In one of my 0-1 initiatives my leadership wanted to add a specific workflow that would shave a few steps for the user but significantly increase the complexity of the whole feature. Even the very widely adopted competitor didn’t have it, and for an MVP it felt like overkill. I made every effort to strip it down or simplify it, but I couldn’t cut it entirely. The cost was months of iterations spent untangling a convoluted user experience.

Every product team I’ve worked with has this same quiet pull. A developer wants to slot in the shiny new framework. A designer wants to chase the UI trend the industry is moving toward. A PM wants to ship the clever feature they thought of in the shower. To be human is to want to create — and product builders are especially human.

But saying yes to everything as a product manager comes at heavy cost. Martin Fowler explains the costs really well when talking about the YAGNI principle:

  1. Cost of build - the cost of building something that users may not appreciate or use as much as we assumed
  2. Cost of delay - the cost of delay of not being able to release a feature that the user badly needed, but got blocked by this feature
  3. Cost of carry - every unnecessarily added complexity pulls extra effort at every stage to get out the door, right from solution ideation, design, development, testing and even marketing
  4. Cost of repair - unnecessary set of features that go stale result in Technical Debt which needs to be repaired

In a recent feature, something similar happened. But this time, I learned from my hard-earned mistakes and stood my ground. There was pushback, as expected, but I was persistent. I explained the pros and cons. I reiterated our goals and vision, and how the requested workflow would add only complexity at this stage of the product.

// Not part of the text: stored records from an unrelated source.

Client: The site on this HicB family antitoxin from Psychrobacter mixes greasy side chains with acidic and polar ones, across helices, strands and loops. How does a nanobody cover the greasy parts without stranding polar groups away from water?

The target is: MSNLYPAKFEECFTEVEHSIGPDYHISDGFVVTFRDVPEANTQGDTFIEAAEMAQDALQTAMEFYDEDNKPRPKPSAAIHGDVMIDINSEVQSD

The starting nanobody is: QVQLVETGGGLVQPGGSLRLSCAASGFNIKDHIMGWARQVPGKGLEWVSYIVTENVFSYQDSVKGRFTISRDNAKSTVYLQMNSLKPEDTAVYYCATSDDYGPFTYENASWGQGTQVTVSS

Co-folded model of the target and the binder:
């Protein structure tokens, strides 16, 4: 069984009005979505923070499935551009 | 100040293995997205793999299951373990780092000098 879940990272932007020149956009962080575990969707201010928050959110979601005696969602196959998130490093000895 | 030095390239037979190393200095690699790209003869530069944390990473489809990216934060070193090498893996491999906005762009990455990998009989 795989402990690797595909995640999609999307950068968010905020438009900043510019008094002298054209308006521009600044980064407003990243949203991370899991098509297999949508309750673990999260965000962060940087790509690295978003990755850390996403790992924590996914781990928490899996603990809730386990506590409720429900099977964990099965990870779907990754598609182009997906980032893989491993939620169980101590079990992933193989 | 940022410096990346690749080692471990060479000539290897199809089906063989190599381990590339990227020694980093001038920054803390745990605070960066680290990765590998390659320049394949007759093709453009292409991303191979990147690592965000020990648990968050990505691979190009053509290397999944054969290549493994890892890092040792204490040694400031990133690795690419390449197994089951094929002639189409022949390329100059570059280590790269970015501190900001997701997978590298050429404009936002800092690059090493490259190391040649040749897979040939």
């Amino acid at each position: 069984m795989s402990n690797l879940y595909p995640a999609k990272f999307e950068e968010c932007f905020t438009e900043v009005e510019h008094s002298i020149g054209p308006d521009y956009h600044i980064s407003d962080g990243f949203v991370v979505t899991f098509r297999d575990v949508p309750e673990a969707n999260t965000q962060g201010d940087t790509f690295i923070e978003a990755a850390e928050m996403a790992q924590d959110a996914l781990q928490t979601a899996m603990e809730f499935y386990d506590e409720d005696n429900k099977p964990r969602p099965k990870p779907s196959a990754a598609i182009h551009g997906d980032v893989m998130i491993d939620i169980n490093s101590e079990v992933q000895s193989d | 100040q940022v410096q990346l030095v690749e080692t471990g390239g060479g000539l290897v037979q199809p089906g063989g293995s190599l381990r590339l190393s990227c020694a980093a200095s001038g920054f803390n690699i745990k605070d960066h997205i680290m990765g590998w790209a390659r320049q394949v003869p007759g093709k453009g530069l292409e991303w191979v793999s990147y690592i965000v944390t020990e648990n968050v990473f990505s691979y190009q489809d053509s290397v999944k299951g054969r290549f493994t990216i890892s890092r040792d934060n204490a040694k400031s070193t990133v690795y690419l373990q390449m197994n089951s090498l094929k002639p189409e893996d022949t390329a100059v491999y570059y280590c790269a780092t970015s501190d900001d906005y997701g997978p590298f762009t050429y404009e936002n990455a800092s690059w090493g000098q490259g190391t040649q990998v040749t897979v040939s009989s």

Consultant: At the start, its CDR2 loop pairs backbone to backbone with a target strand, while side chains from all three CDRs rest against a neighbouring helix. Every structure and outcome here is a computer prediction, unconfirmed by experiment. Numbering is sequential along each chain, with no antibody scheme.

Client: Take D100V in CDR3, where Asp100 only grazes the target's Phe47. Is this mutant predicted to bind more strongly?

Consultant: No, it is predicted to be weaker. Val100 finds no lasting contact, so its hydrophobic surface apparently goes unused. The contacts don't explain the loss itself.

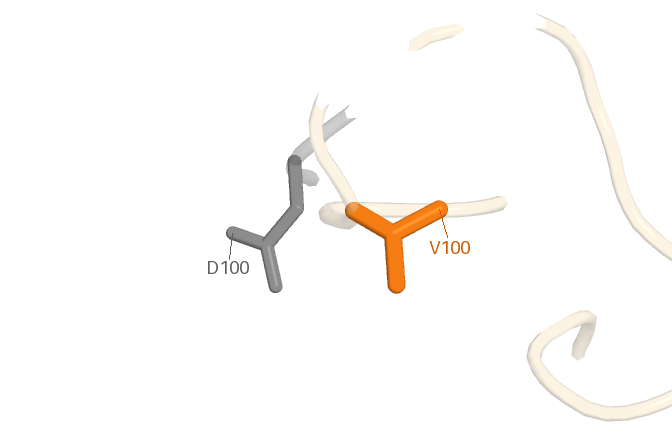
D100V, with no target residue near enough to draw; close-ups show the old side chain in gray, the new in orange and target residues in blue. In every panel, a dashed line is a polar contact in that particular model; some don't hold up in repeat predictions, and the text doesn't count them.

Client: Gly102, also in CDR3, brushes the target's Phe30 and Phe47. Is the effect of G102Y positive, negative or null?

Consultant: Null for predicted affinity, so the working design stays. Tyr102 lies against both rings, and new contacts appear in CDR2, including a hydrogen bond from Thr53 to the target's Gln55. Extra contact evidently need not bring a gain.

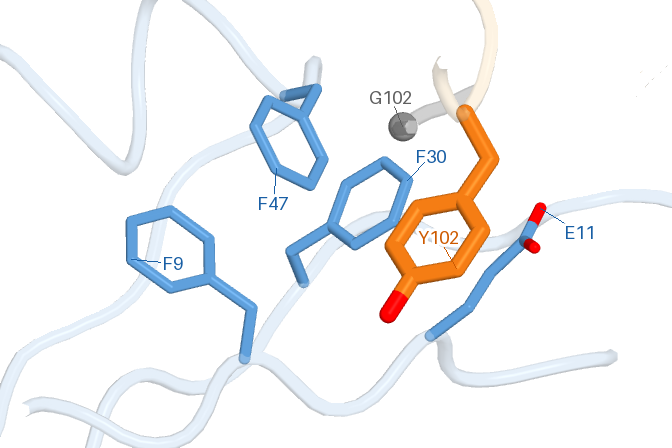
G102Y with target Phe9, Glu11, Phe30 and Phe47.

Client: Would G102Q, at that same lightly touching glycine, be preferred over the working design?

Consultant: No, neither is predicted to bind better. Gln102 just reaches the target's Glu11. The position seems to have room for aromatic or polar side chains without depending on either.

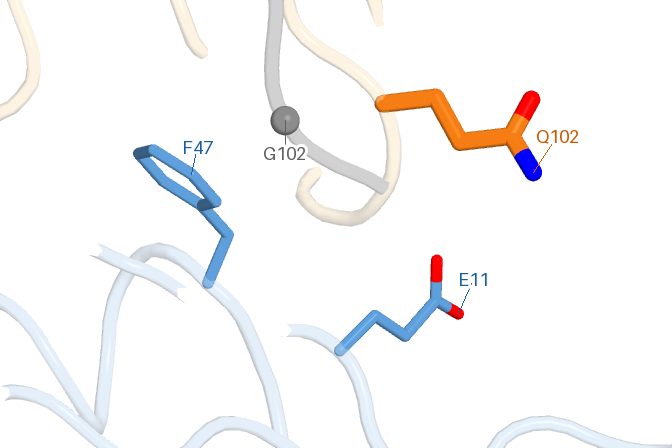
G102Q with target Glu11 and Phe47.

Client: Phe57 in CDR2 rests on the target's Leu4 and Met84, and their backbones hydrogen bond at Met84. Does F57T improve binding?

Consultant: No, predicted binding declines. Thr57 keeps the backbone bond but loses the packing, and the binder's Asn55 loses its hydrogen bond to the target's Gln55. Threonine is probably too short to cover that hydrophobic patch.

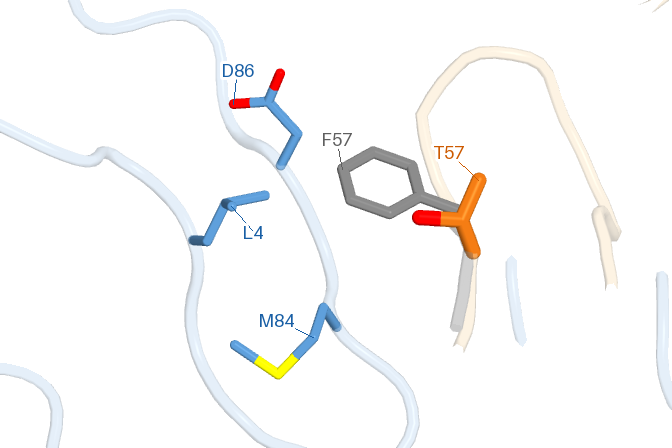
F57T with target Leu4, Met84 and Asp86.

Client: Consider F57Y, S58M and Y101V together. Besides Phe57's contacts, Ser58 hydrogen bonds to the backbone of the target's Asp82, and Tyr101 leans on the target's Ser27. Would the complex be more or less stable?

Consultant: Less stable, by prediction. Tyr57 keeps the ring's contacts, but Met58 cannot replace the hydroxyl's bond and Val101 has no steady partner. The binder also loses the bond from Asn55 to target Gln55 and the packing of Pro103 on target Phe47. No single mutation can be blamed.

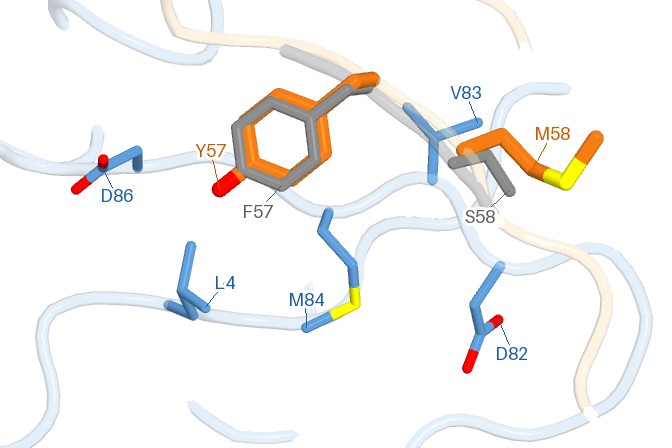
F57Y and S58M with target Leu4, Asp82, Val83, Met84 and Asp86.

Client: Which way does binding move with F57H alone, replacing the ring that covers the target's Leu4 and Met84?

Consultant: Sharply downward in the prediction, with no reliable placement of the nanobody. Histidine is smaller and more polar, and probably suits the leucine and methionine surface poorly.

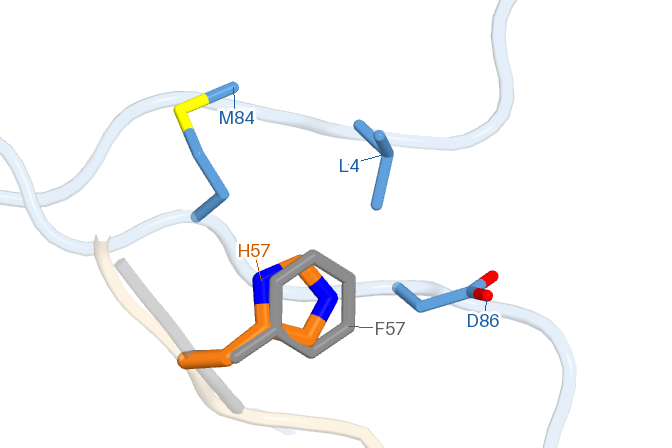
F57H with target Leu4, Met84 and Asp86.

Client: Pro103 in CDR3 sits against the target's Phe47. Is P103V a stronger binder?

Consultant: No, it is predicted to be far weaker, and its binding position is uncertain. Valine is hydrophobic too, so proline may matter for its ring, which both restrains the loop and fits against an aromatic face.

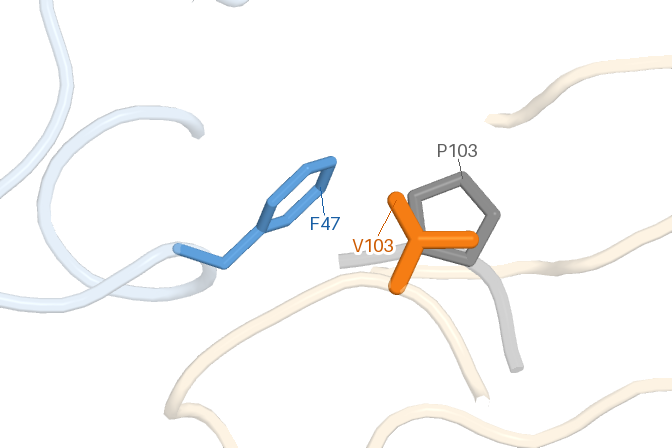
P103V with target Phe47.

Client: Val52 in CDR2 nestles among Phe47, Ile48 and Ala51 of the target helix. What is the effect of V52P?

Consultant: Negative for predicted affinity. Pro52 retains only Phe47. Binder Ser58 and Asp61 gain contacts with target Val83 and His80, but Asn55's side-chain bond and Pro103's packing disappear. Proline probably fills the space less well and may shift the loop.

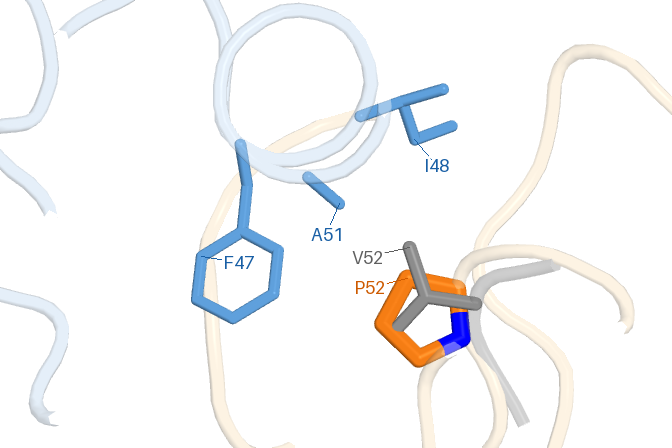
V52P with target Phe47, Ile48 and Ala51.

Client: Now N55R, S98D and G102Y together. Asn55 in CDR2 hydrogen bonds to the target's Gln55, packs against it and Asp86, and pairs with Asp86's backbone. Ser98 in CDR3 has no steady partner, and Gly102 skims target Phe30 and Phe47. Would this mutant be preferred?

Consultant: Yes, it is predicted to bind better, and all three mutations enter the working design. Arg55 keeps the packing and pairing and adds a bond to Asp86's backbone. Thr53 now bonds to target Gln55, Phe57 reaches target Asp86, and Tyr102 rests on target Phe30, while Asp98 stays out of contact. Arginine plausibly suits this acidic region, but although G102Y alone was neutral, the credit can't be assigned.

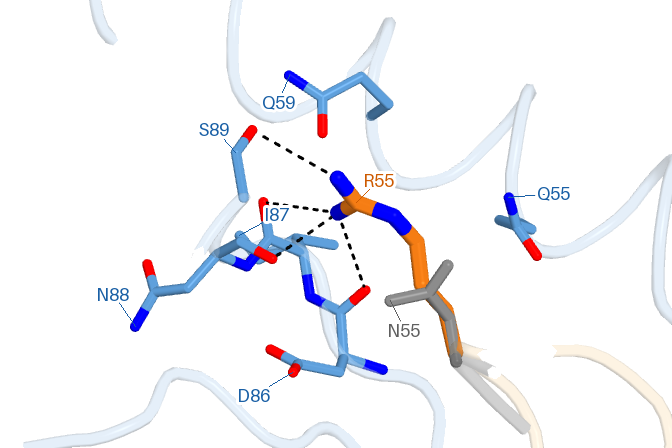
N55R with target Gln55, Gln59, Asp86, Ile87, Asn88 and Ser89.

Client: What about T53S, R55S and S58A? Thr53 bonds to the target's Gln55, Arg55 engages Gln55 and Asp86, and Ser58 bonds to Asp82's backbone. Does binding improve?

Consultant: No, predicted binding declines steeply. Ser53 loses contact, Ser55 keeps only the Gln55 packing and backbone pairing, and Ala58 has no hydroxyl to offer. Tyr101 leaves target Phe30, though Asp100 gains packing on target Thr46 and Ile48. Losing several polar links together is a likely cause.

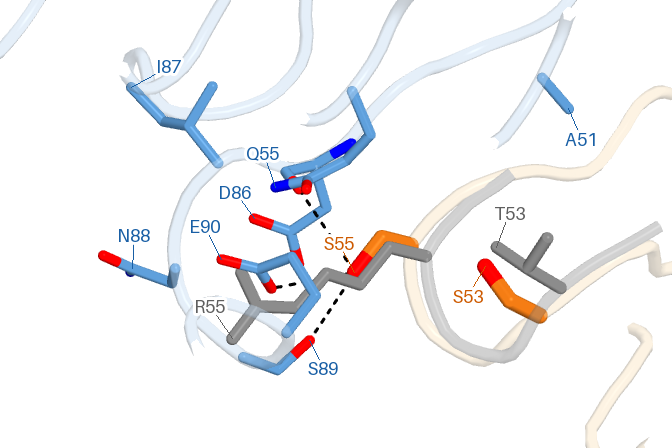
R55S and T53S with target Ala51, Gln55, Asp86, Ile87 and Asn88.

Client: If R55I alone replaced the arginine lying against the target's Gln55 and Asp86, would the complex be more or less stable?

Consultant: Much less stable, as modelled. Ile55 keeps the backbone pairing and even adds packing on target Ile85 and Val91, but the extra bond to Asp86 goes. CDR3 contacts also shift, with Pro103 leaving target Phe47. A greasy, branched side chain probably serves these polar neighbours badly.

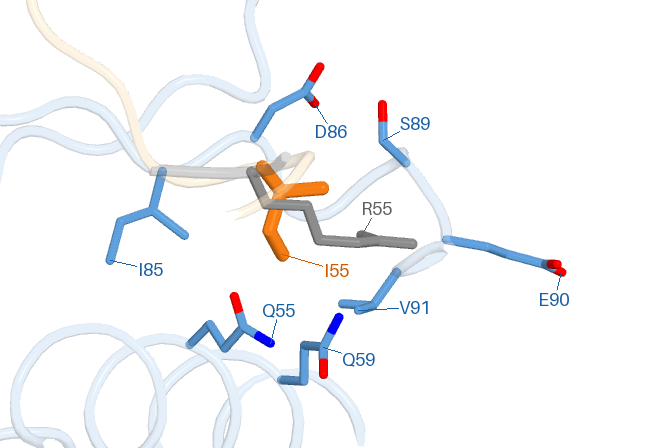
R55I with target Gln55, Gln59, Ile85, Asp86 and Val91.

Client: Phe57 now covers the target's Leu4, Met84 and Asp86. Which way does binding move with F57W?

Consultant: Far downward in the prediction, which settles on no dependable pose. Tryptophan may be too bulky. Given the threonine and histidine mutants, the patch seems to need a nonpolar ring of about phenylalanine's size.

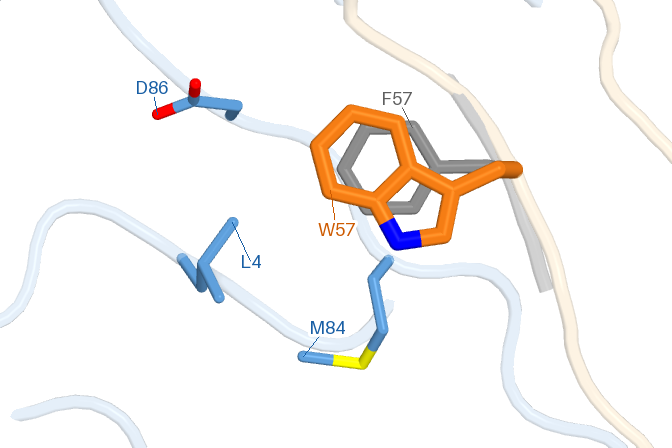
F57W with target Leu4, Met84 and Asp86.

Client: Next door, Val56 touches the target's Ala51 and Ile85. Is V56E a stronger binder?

So how do you get good at saying no? Not by practicing the no itself. You get there by being good at what a PM already does:

  1. Use every resource at your disposal to completely understand the problem your users face
  2. Know what the best possible solution looks like
  3. Know what makes that solution profitable

Do those three well and you’ll know a bad idea the moment it lands on your desk — it simply won’t fit the circles you’ve drawn. Recognising the no was never the hard part.

The hard part is everything after. It takes conviction to hold the line when it’s your leadership, your favourite engineer, or your own shower-thought on the other side. And it takes the skill of a storyteller to say no in a way that leaves people nodding instead of resentful. And that part doesn’t come from a framework. It comes from getting it wrong and figuring out what works in your setup.